= MATERIAL PROVIDED =
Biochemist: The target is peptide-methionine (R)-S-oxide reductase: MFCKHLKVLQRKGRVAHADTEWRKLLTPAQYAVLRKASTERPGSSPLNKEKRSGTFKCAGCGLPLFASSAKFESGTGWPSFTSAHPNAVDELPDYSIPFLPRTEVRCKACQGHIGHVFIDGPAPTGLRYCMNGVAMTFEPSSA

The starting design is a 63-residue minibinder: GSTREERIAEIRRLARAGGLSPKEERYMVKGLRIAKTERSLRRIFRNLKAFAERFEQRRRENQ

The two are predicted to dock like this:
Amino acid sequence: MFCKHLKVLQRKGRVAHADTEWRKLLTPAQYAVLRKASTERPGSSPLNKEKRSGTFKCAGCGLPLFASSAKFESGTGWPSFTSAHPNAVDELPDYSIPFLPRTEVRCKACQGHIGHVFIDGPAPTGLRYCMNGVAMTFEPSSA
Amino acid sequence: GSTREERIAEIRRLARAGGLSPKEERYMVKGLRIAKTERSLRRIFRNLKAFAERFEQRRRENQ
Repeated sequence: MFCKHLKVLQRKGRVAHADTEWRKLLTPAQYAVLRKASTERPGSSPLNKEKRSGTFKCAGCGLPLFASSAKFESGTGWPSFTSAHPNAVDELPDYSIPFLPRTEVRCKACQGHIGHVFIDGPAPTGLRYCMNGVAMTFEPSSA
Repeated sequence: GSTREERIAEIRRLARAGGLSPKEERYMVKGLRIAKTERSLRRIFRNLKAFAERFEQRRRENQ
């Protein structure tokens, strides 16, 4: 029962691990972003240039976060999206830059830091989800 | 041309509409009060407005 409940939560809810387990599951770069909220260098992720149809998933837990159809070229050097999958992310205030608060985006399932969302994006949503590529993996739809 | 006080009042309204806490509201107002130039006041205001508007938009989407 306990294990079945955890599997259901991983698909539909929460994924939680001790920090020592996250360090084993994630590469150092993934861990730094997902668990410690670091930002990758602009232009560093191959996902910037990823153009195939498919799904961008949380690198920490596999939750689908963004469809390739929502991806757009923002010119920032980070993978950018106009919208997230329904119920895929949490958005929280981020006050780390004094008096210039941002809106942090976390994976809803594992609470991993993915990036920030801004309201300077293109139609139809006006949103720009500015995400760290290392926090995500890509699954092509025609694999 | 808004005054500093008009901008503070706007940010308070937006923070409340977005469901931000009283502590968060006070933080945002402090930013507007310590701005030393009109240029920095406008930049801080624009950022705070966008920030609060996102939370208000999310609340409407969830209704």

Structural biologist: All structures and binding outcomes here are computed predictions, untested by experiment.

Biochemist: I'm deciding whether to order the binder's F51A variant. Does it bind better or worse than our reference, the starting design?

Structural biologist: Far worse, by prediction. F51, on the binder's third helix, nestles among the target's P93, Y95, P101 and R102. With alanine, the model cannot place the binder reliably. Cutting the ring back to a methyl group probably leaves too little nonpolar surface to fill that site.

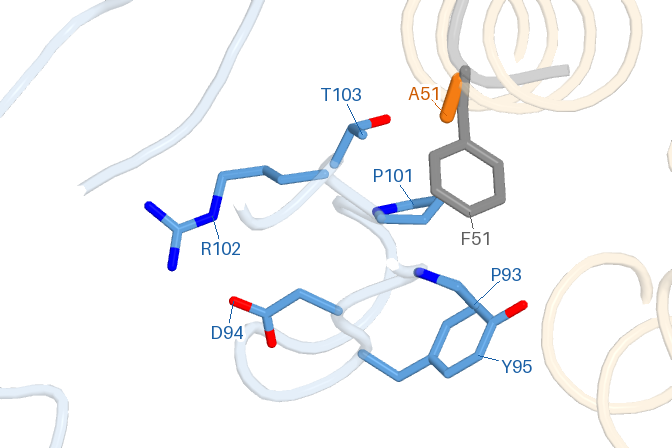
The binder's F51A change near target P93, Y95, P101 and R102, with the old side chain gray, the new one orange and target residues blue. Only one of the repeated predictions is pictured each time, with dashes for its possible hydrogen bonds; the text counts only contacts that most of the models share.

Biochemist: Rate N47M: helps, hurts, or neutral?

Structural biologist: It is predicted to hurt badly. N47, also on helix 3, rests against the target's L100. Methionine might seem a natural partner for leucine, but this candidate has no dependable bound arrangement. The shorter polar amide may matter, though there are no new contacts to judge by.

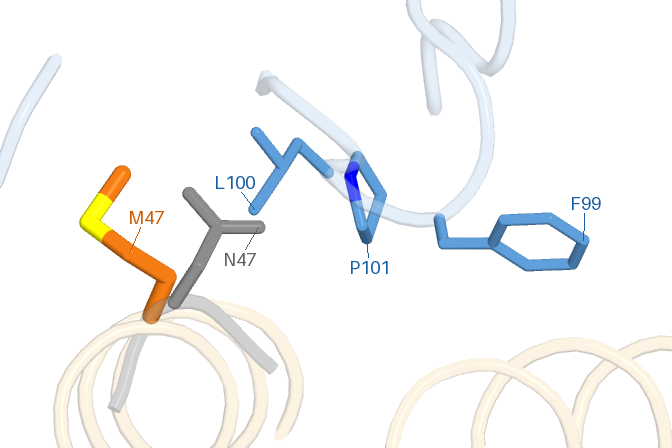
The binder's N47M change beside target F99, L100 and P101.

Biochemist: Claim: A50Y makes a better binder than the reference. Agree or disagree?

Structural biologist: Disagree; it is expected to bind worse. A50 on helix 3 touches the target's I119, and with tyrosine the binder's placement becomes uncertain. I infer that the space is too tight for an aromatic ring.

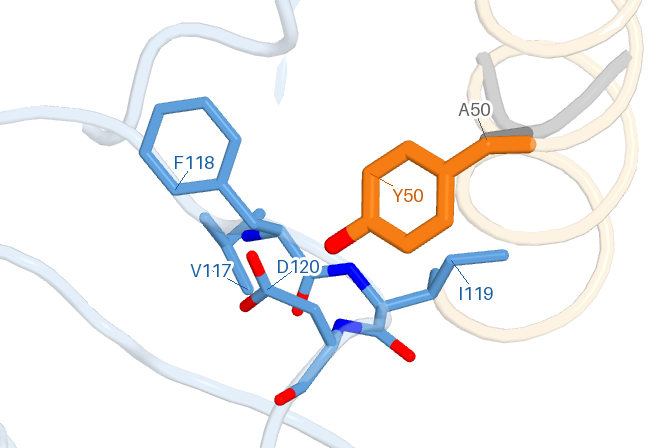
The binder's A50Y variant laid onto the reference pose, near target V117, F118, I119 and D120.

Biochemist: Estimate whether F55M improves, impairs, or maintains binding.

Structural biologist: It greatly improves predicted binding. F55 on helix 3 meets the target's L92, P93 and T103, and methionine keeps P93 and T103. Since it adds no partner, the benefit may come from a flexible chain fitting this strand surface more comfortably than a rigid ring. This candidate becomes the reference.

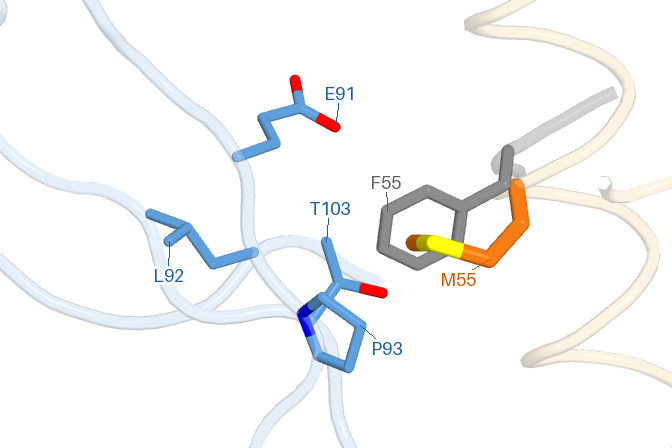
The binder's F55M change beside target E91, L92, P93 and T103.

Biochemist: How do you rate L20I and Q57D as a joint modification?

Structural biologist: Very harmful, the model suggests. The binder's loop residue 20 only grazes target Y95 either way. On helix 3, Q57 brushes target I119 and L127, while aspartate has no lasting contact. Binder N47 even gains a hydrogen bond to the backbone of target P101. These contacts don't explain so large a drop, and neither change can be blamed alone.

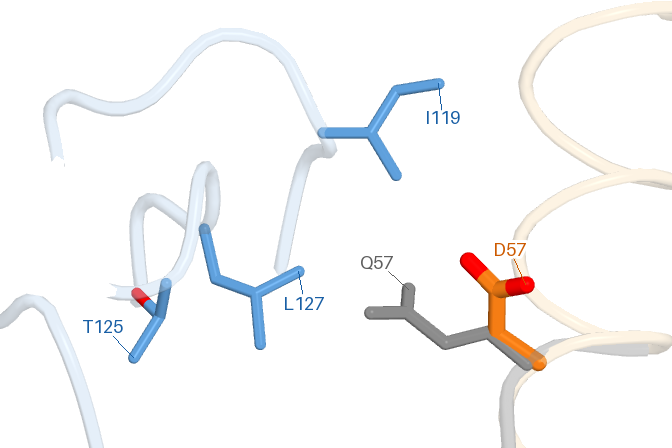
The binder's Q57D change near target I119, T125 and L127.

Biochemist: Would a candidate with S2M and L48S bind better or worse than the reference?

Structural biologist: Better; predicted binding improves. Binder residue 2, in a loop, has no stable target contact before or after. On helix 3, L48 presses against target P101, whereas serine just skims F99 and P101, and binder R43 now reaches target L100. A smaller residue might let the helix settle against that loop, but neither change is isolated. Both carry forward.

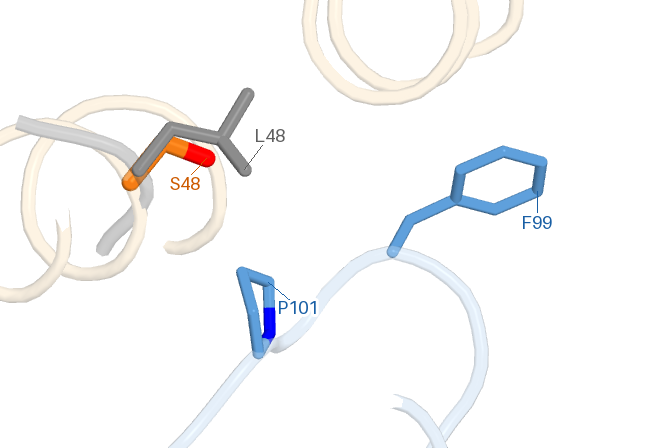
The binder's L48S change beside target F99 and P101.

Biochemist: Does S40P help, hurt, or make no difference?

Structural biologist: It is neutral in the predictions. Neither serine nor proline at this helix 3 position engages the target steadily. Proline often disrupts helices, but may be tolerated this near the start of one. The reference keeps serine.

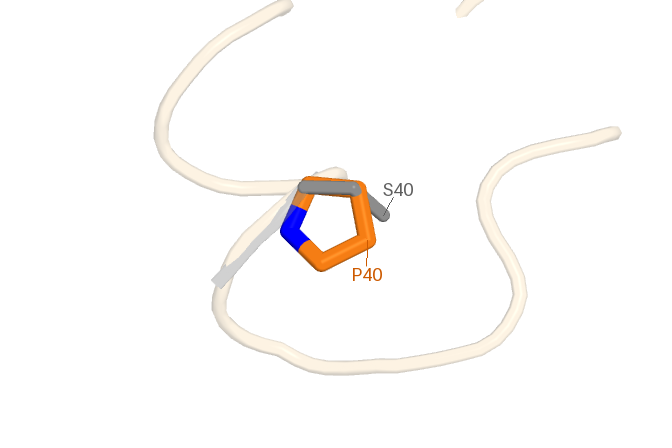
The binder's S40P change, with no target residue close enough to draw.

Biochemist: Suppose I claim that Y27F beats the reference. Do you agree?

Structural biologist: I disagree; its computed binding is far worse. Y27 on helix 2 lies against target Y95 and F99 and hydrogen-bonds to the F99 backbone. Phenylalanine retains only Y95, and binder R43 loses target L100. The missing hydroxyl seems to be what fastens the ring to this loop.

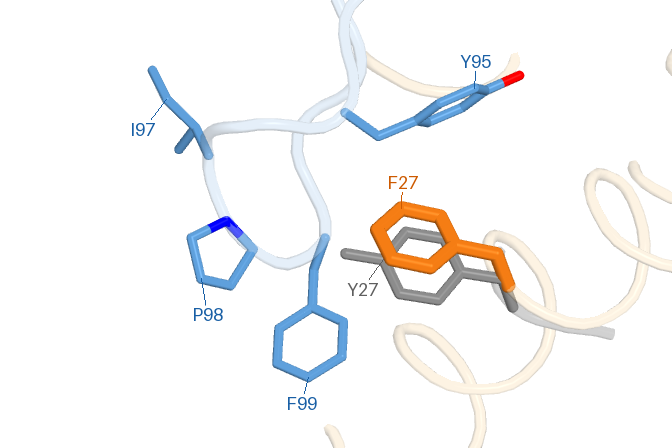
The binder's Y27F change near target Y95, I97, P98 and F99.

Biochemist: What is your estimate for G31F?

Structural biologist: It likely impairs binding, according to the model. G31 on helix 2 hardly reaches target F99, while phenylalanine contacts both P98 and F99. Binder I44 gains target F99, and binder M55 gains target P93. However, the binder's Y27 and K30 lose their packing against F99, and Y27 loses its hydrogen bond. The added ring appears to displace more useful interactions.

= WHAT TO WORK ON =
Write the lines above out again exactly, excluding every picture.

= ANSWER SECTION =
Biochemist: The target is peptide-methionine (R)-S-oxide reductase: MFCKHLKVLQRKGRVAHADTEWRKLLTPAQYAVLRKASTERPGSSPLNKEKRSGTFKCAGCGLPLFASSAKFESGTGWPSFTSAHPNAVDELPDYSIPFLPRTEVRCKACQGHIGHVFIDGPAPTGLRYCMNGVAMTFEPSSA

The starting design is a 63-residue minibinder: GSTREERIAEIRRLARAGGLSPKEERYMVKGLRIAKTERSLRRIFRNLKAFAERFEQRRRENQ

The two are predicted to dock like this:
Amino acid sequence: MFCKHLKVLQRKGRVAHADTEWRKLLTPAQYAVLRKASTERPGSSPLNKEKRSGTFKCAGCGLPLFASSAKFESGTGWPSFTSAHPNAVDELPDYSIPFLPRTEVRCKACQGHIGHVFIDGPAPTGLRYCMNGVAMTFEPSSA
Amino acid sequence: GSTREERIAEIRRLARAGGLSPKEERYMVKGLRIAKTERSLRRIFRNLKAFAERFEQRRRENQ
Repeated sequence: MFCKHLKVLQRKGRVAHADTEWRKLLTPAQYAVLRKASTERPGSSPLNKEKRSGTFKCAGCGLPLFASSAKFESGTGWPSFTSAHPNAVDELPDYSIPFLPRTEVRCKACQGHIGHVFIDGPAPTGLRYCMNGVAMTFEPSSA
Repeated sequence: GSTREERIAEIRRLARAGGLSPKEERYMVKGLRIAKTERSLRRIFRNLKAFAERFEQRRRENQ
């Protein structure tokens, strides 16, 4: 029962691990972003240039976060999206830059830091989800 | 041309509409009060407005 409940939560809810387990599951770069909220260098992720149809998933837990159809070229050097999958992310205030608060985006399932969302994006949503590529993996739809 | 006080009042309204806490509201107002130039006041205001508007938009989407 306990294990079945955890599997259901991983698909539909929460994924939680001790920090020592996250360090084993994630590469150092993934861990730094997902668990410690670091930002990758602009232009560093191959996902910037990823153009195939498919799904961008949380690198920490596999939750689908963004469809390739929502991806757009923002010119920032980070993978950018106009919208997230329904119920895929949490958005929280981020006050780390004094008096210039941002809106942090976390994976809803594992609470991993993915990036920030801004309201300077293109139609139809006006949103720009500015995400760290290392926090995500890509699954092509025609694999 | 808004005054500093008009901008503070706007940010308070937006923070409340977005469901931000009283502590968060006070933080945002402090930013507007310590701005030393009109240029920095406008930049801080624009950022705070966008920030609060996102939370208000999310609340409407969830209704």

Structural biologist: All structures and binding outcomes here are computed predictions, untested by experiment.

Biochemist: I'm deciding whether to order the binder's F51A variant. Does it bind better or worse than our reference, the starting design?

Structural biologist: Far worse, by prediction. F51, on the binder's third helix, nestles among the target's P93, Y95, P101 and R102. With alanine, the model cannot place the binder reliably. Cutting the ring back to a methyl group probably leaves too little nonpolar surface to fill that site.

The binder's F51A change near target P93, Y95, P101 and R102, with the old side chain gray, the new one orange and target residues blue. Only one of the repeated predictions is pictured each time, with dashes for its possible hydrogen bonds; the text counts only contacts that most of the models share.

Biochemist: Rate N47M: helps, hurts, or neutral?

Structural biologist: It is predicted to hurt badly. N47, also on helix 3, rests against the target's L100. Methionine might seem a natural partner for leucine, but this candidate has no dependable bound arrangement. The shorter polar amide may matter, though there are no new contacts to judge by.

The binder's N47M change beside target F99, L100 and P101.

Biochemist: Claim: A50Y makes a better binder than the reference. Agree or disagree?

Structural biologist: Disagree; it is expected to bind worse. A50 on helix 3 touches the target's I119, and with tyrosine the binder's placement becomes uncertain. I infer that the space is too tight for an aromatic ring.

The binder's A50Y variant laid onto the reference pose, near target V117, F118, I119 and D120.

Biochemist: Estimate whether F55M improves, impairs, or maintains binding.

Structural biologist: It greatly improves predicted binding. F55 on helix 3 meets the target's L92, P93 and T103, and methionine keeps P93 and T103. Since it adds no partner, the benefit may come from a flexible chain fitting this strand surface more comfortably than a rigid ring. This candidate becomes the reference.

The binder's F55M change beside target E91, L92, P93 and T103.

Biochemist: How do you rate L20I and Q57D as a joint modification?

Structural biologist: Very harmful, the model suggests. The binder's loop residue 20 only grazes target Y95 either way. On helix 3, Q57 brushes target I119 and L127, while aspartate has no lasting contact. Binder N47 even gains a hydrogen bond to the backbone of target P101. These contacts don't explain so large a drop, and neither change can be blamed alone.

The binder's Q57D change near target I119, T125 and L127.

Biochemist: Would a candidate with S2M and L48S bind better or worse than the reference?

Structural biologist: Better; predicted binding improves. Binder residue 2, in a loop, has no stable target contact before or after. On helix 3, L48 presses against target P101, whereas serine just skims F99 and P101, and binder R43 now reaches target L100. A smaller residue might let the helix settle against that loop, but neither change is isolated. Both carry forward.

The binder's L48S change beside target F99 and P101.

Biochemist: Does S40P help, hurt, or make no difference?

Structural biologist: It is neutral in the predictions. Neither serine nor proline at this helix 3 position engages the target steadily. Proline often disrupts helices, but may be tolerated this near the start of one. The reference keeps serine.

The binder's S40P change, with no target residue close enough to draw.

Biochemist: Suppose I claim that Y27F beats the reference. Do you agree?

Structural biologist: I disagree; its computed binding is far worse. Y27 on helix 2 lies against target Y95 and F99 and hydrogen-bonds to the F99 backbone. Phenylalanine retains only Y95, and binder R43 loses target L100. The missing hydroxyl seems to be what fastens the ring to this loop.

The binder's Y27F change near target Y95, I97, P98 and F99.

Biochemist: What is your estimate for G31F?

Structural biologist: It likely impairs binding, according to the model. G31 on helix 2 hardly reaches target F99, while phenylalanine contacts both P98 and F99. Binder I44 gains target F99, and binder M55 gains target P93. However, the binder's Y27 and K30 lose their packing against F99, and Y27 loses its hydrogen bond. The added ring appears to displace more useful interactions.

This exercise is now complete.